**Source information**
•••••
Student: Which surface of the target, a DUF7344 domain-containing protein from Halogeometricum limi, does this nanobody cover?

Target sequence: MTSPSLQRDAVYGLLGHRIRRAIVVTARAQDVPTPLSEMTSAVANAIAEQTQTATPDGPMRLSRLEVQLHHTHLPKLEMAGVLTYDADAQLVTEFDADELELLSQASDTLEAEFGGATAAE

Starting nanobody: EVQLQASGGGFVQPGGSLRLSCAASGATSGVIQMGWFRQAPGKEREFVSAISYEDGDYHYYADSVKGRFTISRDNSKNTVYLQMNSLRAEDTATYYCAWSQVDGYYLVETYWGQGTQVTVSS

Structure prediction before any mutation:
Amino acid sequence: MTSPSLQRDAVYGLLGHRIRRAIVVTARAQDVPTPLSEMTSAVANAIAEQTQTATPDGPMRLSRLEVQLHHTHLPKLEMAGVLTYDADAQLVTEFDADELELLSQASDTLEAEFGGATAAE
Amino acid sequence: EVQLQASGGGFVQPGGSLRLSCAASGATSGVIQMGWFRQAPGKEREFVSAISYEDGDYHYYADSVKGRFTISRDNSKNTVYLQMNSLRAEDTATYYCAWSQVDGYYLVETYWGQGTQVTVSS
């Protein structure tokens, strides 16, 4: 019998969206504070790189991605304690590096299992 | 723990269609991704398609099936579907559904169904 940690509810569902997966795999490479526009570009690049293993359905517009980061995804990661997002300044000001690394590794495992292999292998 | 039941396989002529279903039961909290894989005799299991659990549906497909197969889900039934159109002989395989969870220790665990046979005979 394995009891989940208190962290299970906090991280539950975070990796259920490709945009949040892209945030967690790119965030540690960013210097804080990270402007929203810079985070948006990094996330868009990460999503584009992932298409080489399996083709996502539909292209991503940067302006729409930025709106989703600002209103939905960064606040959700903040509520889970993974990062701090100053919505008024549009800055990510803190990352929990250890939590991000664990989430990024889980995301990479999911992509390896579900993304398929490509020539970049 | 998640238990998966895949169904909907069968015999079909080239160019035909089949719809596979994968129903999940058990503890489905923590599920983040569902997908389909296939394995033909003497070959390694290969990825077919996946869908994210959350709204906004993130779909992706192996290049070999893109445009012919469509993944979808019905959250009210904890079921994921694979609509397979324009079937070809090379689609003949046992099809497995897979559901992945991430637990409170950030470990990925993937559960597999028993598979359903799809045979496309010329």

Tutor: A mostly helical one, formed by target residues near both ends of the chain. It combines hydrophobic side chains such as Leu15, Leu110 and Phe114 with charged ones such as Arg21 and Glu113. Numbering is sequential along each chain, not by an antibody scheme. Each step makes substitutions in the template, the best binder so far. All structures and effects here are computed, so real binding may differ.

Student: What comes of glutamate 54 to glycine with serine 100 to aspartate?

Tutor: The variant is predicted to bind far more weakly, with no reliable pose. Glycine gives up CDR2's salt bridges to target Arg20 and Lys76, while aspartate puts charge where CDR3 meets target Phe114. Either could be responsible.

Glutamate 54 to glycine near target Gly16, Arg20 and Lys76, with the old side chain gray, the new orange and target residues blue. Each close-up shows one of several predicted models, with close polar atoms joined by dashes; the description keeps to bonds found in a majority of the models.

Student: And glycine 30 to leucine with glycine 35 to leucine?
•••••
**Your instructions**
From the line containing "Tutor: The variant" through the last line of the entries above, print every line exactly, including both ends, and nothing else.

**Your response**
Tutor: The variant is predicted to bind far more weakly, with no reliable pose. Glycine gives up CDR2's salt bridges to target Arg20 and Lys76, while aspartate puts charge where CDR3 meets target Phe114. Either could be responsible.

Glutamate 54 to glycine near target Gly16, Arg20 and Lys76, with the old side chain gray, the new orange and target residues blue. Each close-up shows one of several predicted models, with close polar atoms joined by dashes; the description keeps to bonds found in a majority of the models.

Student: And glycine 30 to leucine with glycine 35 to leucine?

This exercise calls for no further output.